Myit Chay (Burmese: မြစ်ခြေ, also spelled as Myitche) is a town located in Pakokku Township, Magway Region, Myanmar. It is in the west bank of the Irrawaddy River and directly opposite to the temple town of Bagan. It is a small town where the locals mainly make a living from agriculture.

== History ==
On 10 May 2018, Myitche village tract in Pakokku Township was expanded and reorganized into Myitche Town, consisting of 8 wards.

=== Incidents ===
On 20 September, 2014, mob violence erupted in the area after rumours that a housemaid had been assaulted by her employer. Around 50 locals attacked the accused man's home, then vandalised his shop and a nearby mosque.

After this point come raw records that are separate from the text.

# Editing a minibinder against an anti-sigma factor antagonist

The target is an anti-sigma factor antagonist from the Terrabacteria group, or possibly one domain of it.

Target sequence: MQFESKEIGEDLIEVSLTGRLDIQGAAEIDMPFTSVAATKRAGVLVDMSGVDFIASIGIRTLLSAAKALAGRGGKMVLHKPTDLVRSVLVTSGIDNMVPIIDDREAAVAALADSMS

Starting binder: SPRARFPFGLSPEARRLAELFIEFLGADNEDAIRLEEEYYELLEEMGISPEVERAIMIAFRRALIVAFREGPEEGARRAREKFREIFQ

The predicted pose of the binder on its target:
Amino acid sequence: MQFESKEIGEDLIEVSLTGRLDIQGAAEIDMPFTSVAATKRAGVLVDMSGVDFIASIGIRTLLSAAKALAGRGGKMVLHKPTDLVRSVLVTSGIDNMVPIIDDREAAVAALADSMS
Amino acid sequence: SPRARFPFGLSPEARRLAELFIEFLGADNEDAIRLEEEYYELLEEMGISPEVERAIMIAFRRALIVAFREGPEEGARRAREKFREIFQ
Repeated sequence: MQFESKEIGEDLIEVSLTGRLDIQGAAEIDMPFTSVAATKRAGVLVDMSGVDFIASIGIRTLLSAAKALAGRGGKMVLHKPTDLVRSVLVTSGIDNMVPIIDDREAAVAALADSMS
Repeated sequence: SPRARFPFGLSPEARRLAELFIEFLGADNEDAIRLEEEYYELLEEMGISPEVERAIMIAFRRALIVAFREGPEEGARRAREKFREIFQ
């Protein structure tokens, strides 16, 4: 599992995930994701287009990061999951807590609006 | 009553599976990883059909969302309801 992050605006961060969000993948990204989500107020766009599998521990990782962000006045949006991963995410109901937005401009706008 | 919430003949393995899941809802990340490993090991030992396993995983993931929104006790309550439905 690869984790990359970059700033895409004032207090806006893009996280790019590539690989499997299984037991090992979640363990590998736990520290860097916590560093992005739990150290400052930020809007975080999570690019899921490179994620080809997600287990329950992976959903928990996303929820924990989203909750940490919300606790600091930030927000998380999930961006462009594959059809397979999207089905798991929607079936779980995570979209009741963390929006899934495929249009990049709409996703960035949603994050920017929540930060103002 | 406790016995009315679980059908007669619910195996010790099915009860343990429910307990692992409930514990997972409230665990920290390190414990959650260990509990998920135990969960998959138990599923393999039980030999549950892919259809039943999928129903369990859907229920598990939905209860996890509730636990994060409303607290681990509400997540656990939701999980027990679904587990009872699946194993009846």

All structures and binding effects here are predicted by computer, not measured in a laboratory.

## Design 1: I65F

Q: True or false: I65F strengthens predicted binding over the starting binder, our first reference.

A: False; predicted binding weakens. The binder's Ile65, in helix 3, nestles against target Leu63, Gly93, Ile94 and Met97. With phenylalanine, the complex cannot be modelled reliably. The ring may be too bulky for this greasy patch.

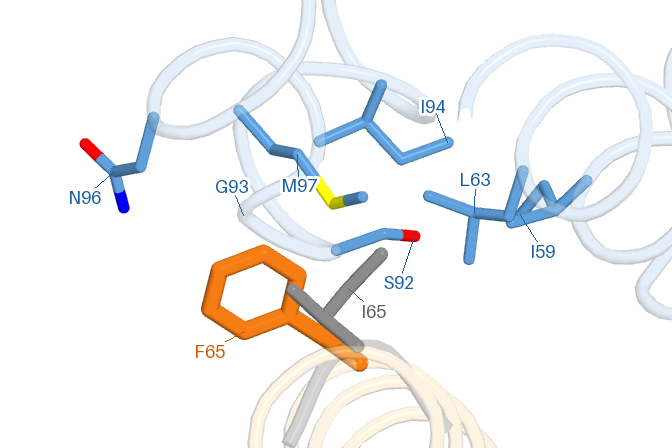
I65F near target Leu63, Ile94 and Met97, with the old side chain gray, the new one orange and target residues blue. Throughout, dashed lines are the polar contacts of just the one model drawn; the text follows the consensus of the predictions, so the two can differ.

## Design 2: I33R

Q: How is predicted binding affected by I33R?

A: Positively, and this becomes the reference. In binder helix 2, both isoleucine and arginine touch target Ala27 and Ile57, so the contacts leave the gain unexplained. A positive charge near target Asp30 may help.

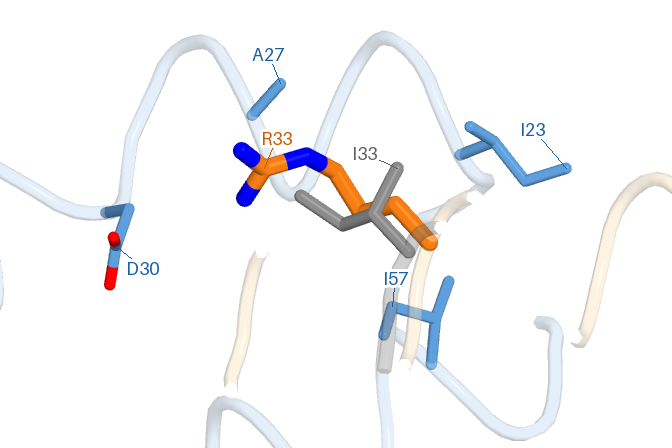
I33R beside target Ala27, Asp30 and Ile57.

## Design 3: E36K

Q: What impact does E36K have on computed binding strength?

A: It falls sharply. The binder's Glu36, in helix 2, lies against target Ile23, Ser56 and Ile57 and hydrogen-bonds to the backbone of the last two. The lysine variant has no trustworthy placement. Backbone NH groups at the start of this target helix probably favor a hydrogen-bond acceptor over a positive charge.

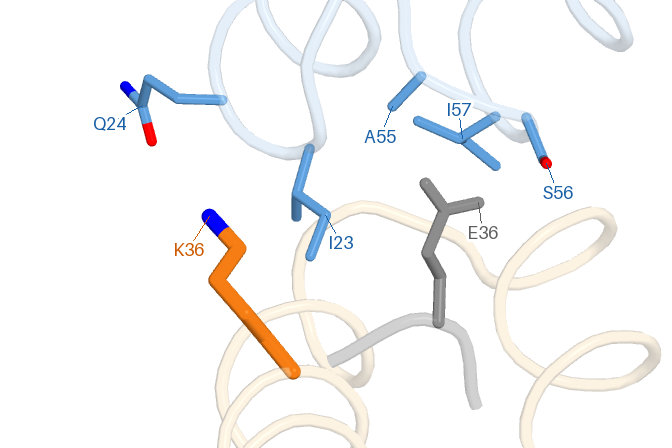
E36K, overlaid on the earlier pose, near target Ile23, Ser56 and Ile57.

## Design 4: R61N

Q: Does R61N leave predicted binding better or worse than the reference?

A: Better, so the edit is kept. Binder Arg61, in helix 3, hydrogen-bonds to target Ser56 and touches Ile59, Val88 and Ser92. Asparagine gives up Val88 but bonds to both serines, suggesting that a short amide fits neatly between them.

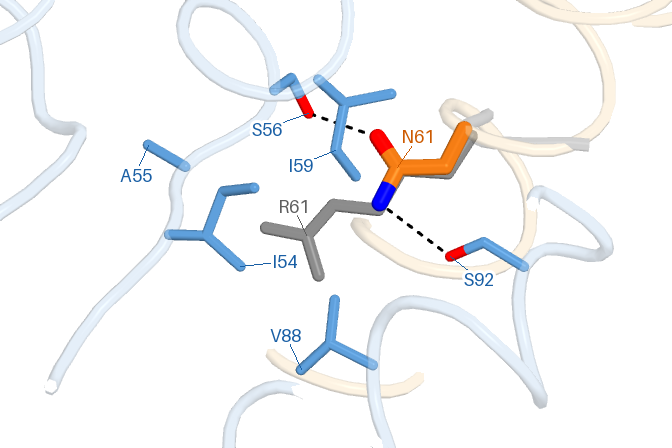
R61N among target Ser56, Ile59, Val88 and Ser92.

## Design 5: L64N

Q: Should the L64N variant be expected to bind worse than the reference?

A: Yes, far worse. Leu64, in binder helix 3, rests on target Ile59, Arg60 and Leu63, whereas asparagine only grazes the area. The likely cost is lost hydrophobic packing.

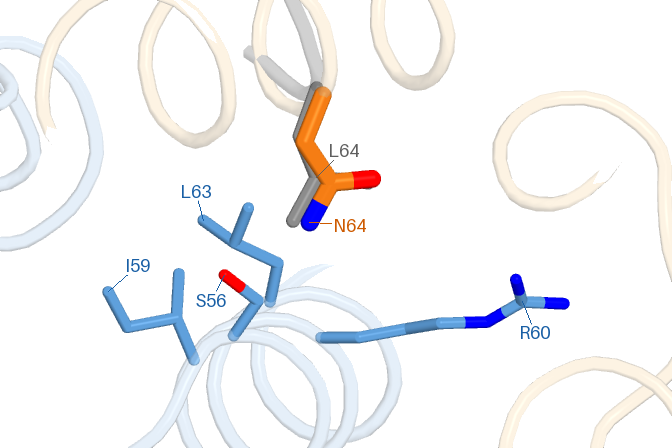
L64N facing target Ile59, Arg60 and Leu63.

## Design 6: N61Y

During the Myanmar civil war, since around 10 May 2026, the Myanmar military has carried out raids on villages in Myitche displacing about 80,000 civilians. On 13 May, the military forces reportedly carried out an operation across Myitche where troops from Battalions 101 and 415 entered the area and allegedly committed violence including killings, arson, and looting. After the troops withdrew on 1 June, local rescue teams recovered at least 31 bodies. At least 40 locals were killed in total and approximately 1,000 houses were burned by the junta. After the attack, about 19,100 residents were internally displaced.

On 10 June 2026, the People's Defence Force seized Myitche police station. Two junta troops were killed and 14 were captured during the raid.